As for labour, Ribeira Grande of Goa had a fixed group of paid technical staff, who depended on the central government, and another group of workers under contract who performed their duties according to cyclical needs. Among the permanent officers, there was the chief warder and the superintendent of the shipyard, in charge of the technical aspects of shipbuilding and repair, the master of the Ribeira, on a higher level in the hierarchy, and other officers, such as the caulking master, the foundry master, the rope-maker master, the oar master and the ironwork master.
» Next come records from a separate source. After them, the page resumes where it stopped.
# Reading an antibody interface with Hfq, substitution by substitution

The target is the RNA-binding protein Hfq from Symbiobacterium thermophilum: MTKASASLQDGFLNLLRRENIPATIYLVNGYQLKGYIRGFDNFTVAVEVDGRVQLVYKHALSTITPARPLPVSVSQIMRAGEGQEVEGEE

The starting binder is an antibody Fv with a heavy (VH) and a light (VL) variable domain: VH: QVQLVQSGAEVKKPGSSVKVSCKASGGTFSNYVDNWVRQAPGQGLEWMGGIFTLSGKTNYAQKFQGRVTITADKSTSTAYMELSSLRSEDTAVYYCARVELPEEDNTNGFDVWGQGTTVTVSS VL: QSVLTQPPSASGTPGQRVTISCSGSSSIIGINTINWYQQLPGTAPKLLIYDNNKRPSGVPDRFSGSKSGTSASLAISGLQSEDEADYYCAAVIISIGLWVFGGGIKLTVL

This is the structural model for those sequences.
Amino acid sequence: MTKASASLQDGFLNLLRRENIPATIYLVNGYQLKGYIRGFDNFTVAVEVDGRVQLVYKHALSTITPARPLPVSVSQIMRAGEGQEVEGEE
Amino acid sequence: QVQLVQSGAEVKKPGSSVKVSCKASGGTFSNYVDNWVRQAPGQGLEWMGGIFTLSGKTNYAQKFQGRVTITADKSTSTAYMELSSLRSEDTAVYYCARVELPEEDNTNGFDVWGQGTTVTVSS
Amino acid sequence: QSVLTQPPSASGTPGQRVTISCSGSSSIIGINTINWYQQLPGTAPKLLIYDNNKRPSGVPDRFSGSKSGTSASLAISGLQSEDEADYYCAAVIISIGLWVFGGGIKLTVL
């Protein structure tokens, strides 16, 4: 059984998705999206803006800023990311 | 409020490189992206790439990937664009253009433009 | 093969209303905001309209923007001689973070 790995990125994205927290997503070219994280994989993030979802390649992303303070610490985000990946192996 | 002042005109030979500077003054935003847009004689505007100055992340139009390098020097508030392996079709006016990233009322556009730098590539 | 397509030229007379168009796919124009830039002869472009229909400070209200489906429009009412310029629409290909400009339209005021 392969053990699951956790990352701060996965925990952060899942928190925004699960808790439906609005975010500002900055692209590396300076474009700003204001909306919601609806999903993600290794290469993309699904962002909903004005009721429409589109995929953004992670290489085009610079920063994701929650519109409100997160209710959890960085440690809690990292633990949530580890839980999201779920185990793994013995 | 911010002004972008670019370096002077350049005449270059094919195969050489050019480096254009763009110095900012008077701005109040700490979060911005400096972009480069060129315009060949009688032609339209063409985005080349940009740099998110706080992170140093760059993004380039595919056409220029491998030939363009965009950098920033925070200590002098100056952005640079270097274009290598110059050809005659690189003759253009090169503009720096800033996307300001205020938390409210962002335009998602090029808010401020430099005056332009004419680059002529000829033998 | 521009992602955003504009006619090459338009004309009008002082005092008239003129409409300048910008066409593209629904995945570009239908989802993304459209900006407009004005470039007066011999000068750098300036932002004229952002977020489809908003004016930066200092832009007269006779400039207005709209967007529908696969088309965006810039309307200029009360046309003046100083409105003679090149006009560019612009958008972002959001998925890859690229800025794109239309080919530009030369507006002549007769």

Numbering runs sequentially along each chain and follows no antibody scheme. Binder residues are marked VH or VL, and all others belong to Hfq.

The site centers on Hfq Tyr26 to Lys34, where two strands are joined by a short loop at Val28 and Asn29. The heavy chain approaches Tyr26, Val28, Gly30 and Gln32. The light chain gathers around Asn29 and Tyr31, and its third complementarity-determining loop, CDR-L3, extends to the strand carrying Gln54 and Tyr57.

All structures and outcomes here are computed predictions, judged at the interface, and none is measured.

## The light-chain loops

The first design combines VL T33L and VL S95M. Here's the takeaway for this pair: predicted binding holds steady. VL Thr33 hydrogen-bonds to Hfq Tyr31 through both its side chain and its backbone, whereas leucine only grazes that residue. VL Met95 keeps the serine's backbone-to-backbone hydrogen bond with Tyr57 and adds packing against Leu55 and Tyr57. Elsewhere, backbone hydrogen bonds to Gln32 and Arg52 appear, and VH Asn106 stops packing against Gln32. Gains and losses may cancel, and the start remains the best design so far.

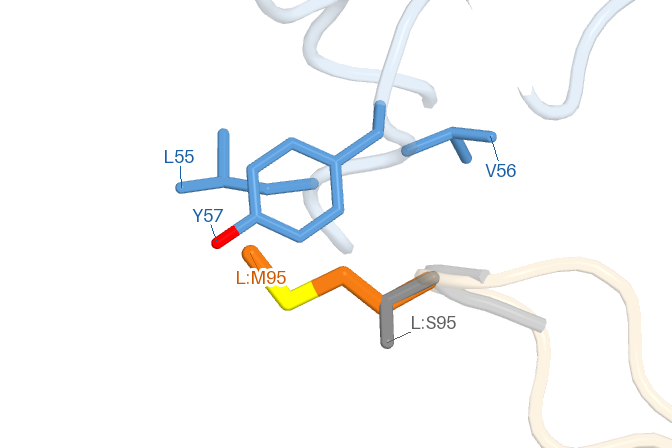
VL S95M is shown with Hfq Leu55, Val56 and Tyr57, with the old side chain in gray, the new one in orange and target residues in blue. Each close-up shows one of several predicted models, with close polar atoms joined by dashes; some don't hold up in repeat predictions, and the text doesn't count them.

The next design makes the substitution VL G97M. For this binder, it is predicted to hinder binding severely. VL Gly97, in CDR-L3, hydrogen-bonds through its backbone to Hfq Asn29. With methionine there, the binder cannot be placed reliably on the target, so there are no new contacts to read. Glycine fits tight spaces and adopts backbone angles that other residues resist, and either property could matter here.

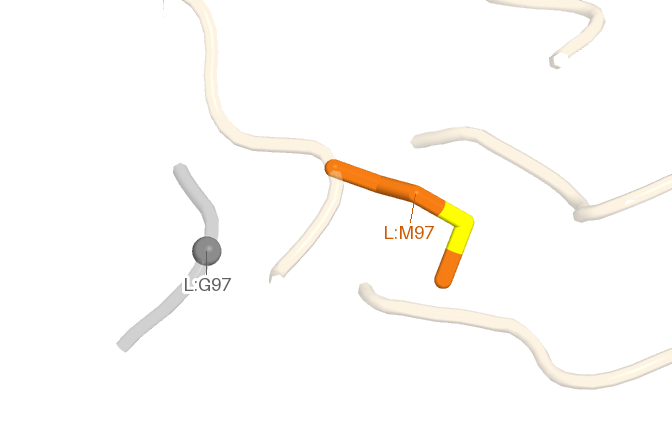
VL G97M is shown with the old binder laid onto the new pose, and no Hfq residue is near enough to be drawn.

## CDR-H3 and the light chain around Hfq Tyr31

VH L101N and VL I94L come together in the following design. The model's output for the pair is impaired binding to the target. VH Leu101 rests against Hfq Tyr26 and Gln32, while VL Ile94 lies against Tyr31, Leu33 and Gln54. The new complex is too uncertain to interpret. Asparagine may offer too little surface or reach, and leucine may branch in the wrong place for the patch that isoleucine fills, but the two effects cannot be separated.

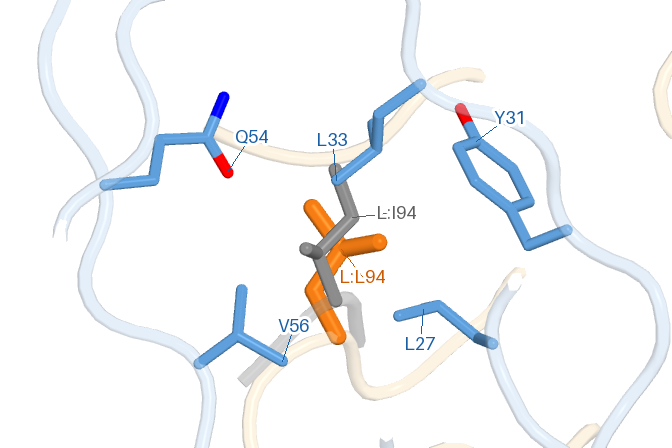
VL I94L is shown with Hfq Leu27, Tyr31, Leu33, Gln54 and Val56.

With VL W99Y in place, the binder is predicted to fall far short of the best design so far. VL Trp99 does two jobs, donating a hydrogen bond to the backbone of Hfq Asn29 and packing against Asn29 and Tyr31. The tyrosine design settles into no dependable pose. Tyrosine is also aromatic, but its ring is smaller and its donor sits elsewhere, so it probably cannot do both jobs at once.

Some staff at Ribeira were responsible for coordinating the specialist labour force on site, although this did not apply to all sectors, as was the case of the cooperage master, who had to work under contract only when necessary. 75 Leadership positions were taken by individuals from the Kingdom, whilst others were occupied by the local labour force, in larger numbers than the number of workers arriving from the Kingdom. Local shipbuilders had vast experience in the trade since the industry in India had preceded the arrival of the Europeans. Many carpenters and caulkers from the northern regions of Canará and Cochin did seasonal work at Ribeira de Goa, for about six months, and then returned to their places of origin for another three to four months. 76
This seasonality of trade is evident in the royal resolutions, when payments were made to shipbuilders for services rendered. In 1523, a charter ordered Pantalião Dias to deliver to Pero Lopes, treasurer of the India Company, 10,000 réis to pay Diogo Fernandes, caulker of the ships of India, as salary. 77 In 1526, an order was issued to Fernão Rodrigues so that the Goa supervisor could pay a turner for services provided over a period of 15 days in the Ribeira, 78 as well as the salary of carpenters and other officers who worked at the Ribeira and Gunpowder House of Goa. 79
At the same time, other contracts were concluded with some officers for continued work. In 1527, by order of Lopo Vaz de Sampaio, the governor of India, the Goa supervisor was told to pay the caulkers living in Ribeira ‘meio vintém’ in silver per year for their lunch. 80 Likewise, almost a century later, a 1616 letter ordered a salary to be paid to Lopo de Noronha for his work as rope-maker of Cochin for three years, noticing that he ‘was not a native’. 81 The duties performed could also be acknowledged through favours or benefits given to the officers concerned or to their children. 82 The payment and recognition strategies do not seem to have changed much over time. On the other hand, labour recruitment within the Empire, from the mainland, is recorded in particular in the sixteenth century, during the first phase of Portuguese settlement in the East. 83 In times of greater need, local workers were also employed, even in the early days of the Portuguese settlement in India, as shown in the resolutions of 1525 that refer to Malabar carpenters working in the Ribeira of Cochin, 84 and the resolution of 1526 concerning the payment to nine Canará caulkers working in Ribeira de Goa. 85
Labour mobility across the Indian and Pacific oceans also occurred during the seventeenth century. In 1626, the captain of Macao requested the help of iron artillery founders to teach those who were to perform the same function in the colony. 86 Requests for founders were also sent to China, to either teach the trade, or to work in Portuguese shipyards in India. On 6 March 1627, D. Francisco da Gama reported the arrival of two Chinese founders in Goa. 87 A letter dated 17 March 1628 noted that foundrymen from China and Japan were needed to work on artillery and pig iron cannon balls. 88
Despite the fact that the Crown bore most of the costs of shipbuilding and ship repair in India, 89 efforts to stimulate local shipbuilding in India implied resorting to private funding, due to the lack of capital. As is well documented, the income from the State of India and from the lands of Salcete were used, 90 and loans were obtained from the Misericórdia of Goa and other private sources. 91
Final remarks
The policy of incentives to shipbuilding, both in the kingdom and overseas, was in line with the maritime predicaments of an empire in the making, competing against other empires. It was also based on knowledge transfer and the levels of appropriation/exploration of natural resources and local labour markets.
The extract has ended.